众人都沉重地点了点头,钱弢接着说:“再说了,我最讨厌战争了,整天打打杀杀的,真是烦。打仗嘛输了自然不好,赢了,胜利了也不一定就是好。古有商鞅为秦孝公制定型法,提倡变革,使秦国无敌天下,最后被车裂而死;白起率兵攻楚伐赵,长平之战杀敌四十余万,巩固了秦的霸业,结果被逼自杀;还有张良怀经天纬地之才,有安邦定国之功,高祖功成为谋自保,照样老死山林茅屋;还有范蠡,呕心沥血忠君救主尽心救国,甚至献上自己的情人西施换来夫差卧薪尝胆的机会,夫差复仇快意之日范蠡泛舟五湖之时。古人云,鸟兽尽良弓藏,狡兔尽走狗烹。政治这种东西实在是高深之至,小人物难明其祥、难明其祥。还是大洋、黄鱼来的实在,都是硬货,再有就是这醇烟美酒来的享受,逍遥快活。战争误人哪!”

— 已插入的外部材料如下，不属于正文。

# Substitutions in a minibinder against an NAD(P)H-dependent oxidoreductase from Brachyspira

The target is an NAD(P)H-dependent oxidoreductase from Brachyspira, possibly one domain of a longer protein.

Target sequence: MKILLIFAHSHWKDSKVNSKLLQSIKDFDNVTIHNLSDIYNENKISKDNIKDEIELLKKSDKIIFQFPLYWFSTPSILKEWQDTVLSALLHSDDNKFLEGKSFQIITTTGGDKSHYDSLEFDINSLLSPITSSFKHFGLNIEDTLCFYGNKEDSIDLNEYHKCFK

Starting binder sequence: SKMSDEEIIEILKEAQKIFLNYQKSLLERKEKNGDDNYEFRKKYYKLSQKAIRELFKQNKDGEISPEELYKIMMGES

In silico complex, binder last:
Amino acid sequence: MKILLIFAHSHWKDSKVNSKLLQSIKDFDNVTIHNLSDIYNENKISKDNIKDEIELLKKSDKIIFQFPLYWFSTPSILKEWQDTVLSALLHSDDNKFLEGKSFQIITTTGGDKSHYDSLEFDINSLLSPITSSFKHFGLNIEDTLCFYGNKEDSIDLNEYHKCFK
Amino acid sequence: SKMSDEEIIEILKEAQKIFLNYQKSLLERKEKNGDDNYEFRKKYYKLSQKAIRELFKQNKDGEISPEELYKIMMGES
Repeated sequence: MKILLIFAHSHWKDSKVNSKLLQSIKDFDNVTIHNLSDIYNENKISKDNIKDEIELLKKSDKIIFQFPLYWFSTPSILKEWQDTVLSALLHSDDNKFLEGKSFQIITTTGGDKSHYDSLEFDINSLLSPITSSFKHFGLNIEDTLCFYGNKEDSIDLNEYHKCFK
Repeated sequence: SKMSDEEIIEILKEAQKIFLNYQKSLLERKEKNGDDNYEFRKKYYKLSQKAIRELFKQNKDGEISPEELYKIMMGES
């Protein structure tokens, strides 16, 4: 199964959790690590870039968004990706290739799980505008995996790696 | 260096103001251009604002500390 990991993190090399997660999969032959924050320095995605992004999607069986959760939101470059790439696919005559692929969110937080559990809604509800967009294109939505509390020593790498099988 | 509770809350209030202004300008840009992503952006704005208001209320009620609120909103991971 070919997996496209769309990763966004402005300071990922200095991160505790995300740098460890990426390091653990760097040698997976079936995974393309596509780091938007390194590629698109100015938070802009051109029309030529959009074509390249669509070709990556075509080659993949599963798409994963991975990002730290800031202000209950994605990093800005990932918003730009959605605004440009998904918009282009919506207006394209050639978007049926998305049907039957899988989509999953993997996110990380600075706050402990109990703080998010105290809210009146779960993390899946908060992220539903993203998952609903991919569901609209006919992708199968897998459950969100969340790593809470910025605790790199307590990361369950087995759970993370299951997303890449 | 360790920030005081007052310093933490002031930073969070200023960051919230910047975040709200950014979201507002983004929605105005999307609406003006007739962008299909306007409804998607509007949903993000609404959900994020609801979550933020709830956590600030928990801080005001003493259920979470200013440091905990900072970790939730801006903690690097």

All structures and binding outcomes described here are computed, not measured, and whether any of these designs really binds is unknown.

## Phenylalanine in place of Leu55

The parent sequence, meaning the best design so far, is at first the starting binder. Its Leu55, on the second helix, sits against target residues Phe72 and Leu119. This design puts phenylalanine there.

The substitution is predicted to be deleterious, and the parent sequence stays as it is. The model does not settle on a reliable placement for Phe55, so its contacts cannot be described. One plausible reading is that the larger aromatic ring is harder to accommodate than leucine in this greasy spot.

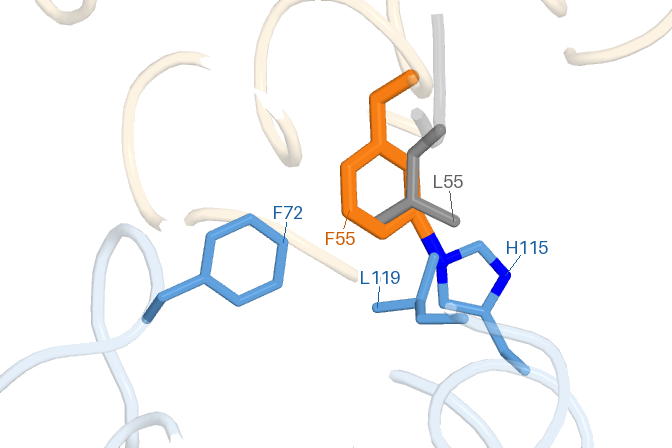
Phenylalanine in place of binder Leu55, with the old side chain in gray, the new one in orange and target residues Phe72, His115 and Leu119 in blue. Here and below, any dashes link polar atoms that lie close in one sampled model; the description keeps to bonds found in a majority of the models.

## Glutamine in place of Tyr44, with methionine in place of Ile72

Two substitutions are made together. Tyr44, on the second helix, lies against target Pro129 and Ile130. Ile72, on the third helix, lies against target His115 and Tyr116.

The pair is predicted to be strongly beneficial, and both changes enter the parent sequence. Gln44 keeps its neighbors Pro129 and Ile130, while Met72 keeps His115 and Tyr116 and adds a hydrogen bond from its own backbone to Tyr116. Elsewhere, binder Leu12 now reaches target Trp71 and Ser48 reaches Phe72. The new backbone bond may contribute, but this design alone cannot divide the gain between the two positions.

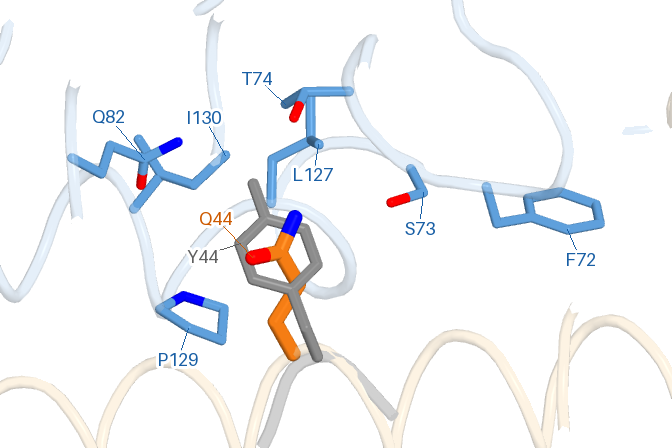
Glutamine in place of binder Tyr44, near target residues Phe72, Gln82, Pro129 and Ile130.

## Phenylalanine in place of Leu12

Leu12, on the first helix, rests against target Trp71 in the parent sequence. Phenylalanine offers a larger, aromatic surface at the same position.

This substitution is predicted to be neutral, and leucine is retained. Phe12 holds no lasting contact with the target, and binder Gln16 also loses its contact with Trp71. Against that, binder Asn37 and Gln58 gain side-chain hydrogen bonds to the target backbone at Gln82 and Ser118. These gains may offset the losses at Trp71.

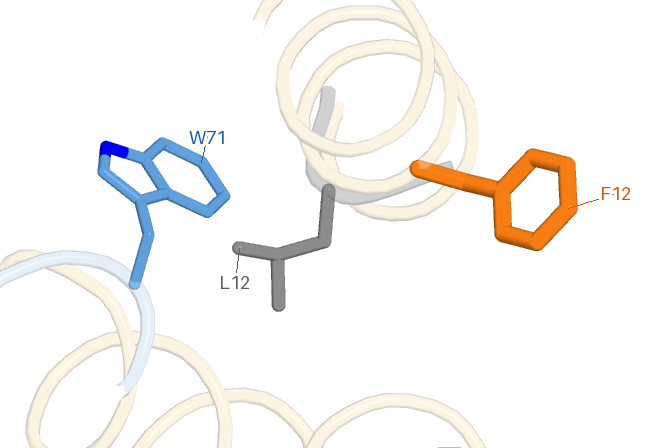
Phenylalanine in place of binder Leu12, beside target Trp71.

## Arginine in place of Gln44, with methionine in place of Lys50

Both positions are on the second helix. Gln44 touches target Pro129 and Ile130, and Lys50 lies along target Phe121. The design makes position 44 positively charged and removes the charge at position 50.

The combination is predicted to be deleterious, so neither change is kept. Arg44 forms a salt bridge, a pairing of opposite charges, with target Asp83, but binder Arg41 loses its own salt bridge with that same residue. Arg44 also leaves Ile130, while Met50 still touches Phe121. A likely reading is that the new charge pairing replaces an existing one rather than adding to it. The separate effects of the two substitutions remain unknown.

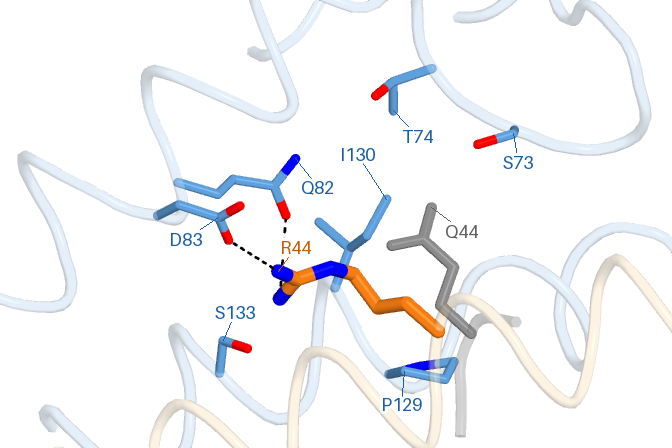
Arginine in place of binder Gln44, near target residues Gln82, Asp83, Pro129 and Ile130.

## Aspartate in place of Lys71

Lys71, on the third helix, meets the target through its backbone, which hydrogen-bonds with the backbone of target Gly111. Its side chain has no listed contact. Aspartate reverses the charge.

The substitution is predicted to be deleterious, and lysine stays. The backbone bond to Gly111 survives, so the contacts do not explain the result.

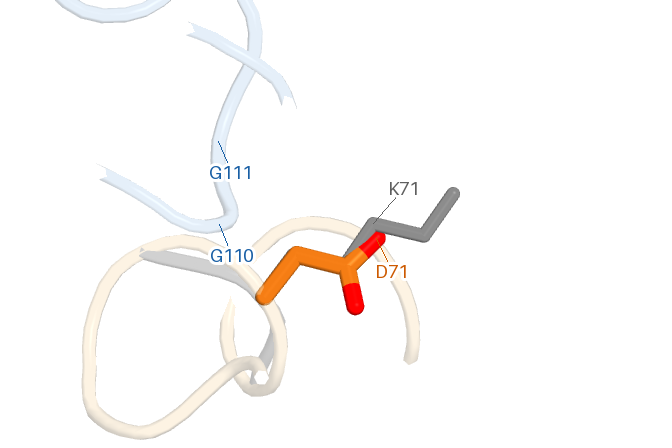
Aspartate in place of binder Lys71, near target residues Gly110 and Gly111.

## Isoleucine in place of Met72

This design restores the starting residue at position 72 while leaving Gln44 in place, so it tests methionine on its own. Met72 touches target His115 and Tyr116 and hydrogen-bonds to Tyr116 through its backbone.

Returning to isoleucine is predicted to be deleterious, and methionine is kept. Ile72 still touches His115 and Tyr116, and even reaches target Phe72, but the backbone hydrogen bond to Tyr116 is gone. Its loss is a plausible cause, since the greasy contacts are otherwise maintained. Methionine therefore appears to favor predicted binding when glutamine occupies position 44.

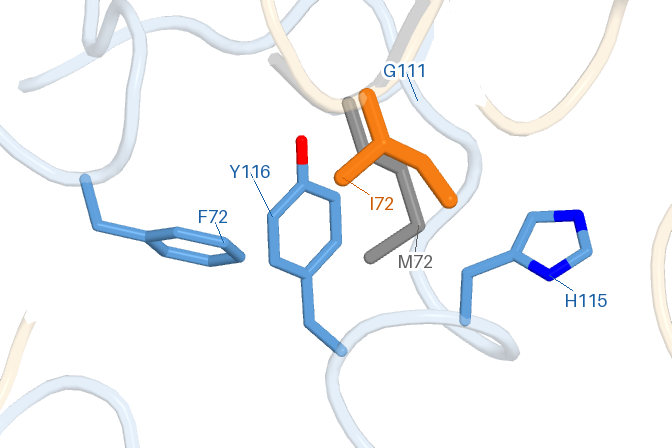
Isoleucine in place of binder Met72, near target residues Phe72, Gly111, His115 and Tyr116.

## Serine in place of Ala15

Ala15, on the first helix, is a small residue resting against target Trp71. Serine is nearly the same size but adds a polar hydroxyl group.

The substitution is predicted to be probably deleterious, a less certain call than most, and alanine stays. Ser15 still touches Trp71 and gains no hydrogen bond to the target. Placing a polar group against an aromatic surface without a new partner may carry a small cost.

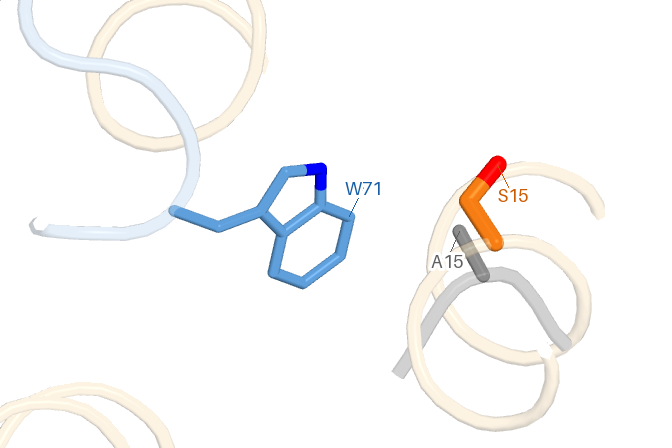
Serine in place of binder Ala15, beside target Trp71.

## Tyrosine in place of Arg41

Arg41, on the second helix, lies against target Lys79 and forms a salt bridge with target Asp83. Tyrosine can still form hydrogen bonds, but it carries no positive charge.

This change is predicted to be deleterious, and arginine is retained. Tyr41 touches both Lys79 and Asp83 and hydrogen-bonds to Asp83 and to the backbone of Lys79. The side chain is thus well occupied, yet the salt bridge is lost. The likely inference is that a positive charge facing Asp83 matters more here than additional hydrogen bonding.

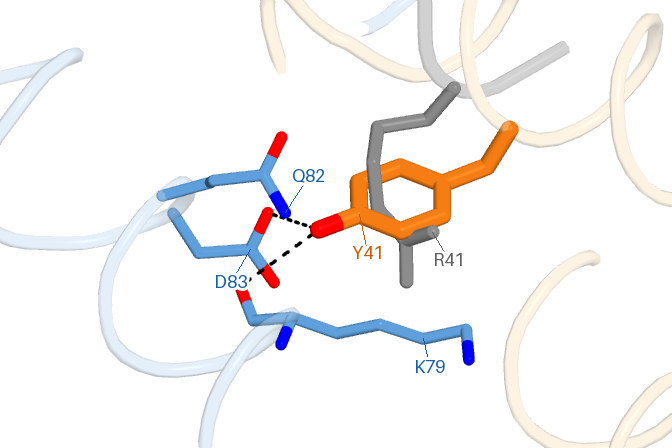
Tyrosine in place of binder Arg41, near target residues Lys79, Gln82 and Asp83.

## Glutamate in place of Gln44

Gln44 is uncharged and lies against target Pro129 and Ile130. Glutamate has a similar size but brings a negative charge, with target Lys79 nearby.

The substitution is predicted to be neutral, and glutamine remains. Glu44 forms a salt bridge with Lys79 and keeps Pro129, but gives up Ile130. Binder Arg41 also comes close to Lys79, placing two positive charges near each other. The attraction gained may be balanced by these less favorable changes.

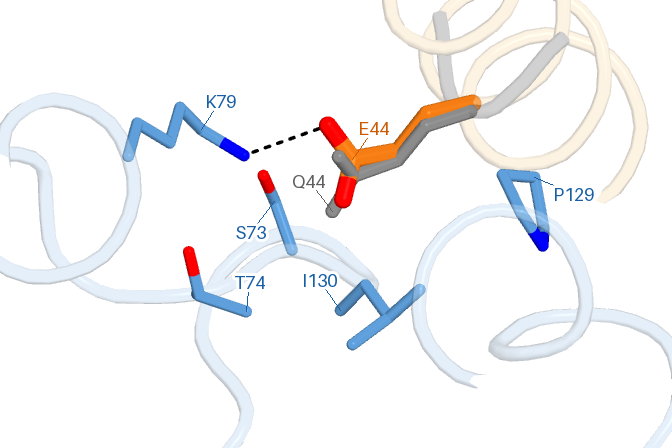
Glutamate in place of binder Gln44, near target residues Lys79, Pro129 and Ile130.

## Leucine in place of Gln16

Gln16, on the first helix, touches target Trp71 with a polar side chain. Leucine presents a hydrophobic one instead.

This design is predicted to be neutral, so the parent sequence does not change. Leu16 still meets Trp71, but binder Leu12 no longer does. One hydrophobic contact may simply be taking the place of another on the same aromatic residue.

“那你们家的老特务又是怎么回事?”细心的眼镜刨根问底。
“那是在我和老土匪去香港的船上,老特务带着我儿子,瞧,就那小子,来让我收货。说来还是人家老特务厉害,我趁举国欢庆之日出逃,你们这帮小子一个也没有发现,居然也难逃她老人家的法眼。俗话说的好‘不怕贼偷,就怕贼惦记’我是被她惦记上了。”
“收货?收什么货?”一帮老头疑惑不解。
“就是我们家那个大小子。”
“哦!”众人皆笑,“队长什么时候下的种,我们怎么不知道。”
“那时我在上海,也是你们与新四军一起打鬼子的时候。有好几个月我们以夫妻相处,以我们土匪家的言传身教,时间长了难免会有这苟且之事。这事地球人都知道。”钱弢讲着发现几个老小子忍不住在笑,“臭小子,你们敢调笑老子。不过我相信只要是功能齐全的男人,都难保会犯跟我同样的错误,你们说是不是。再笑,等会吃饭让酒灌你死。”钱弢不顾自己的儿孙在场跟老家伙们大声调笑。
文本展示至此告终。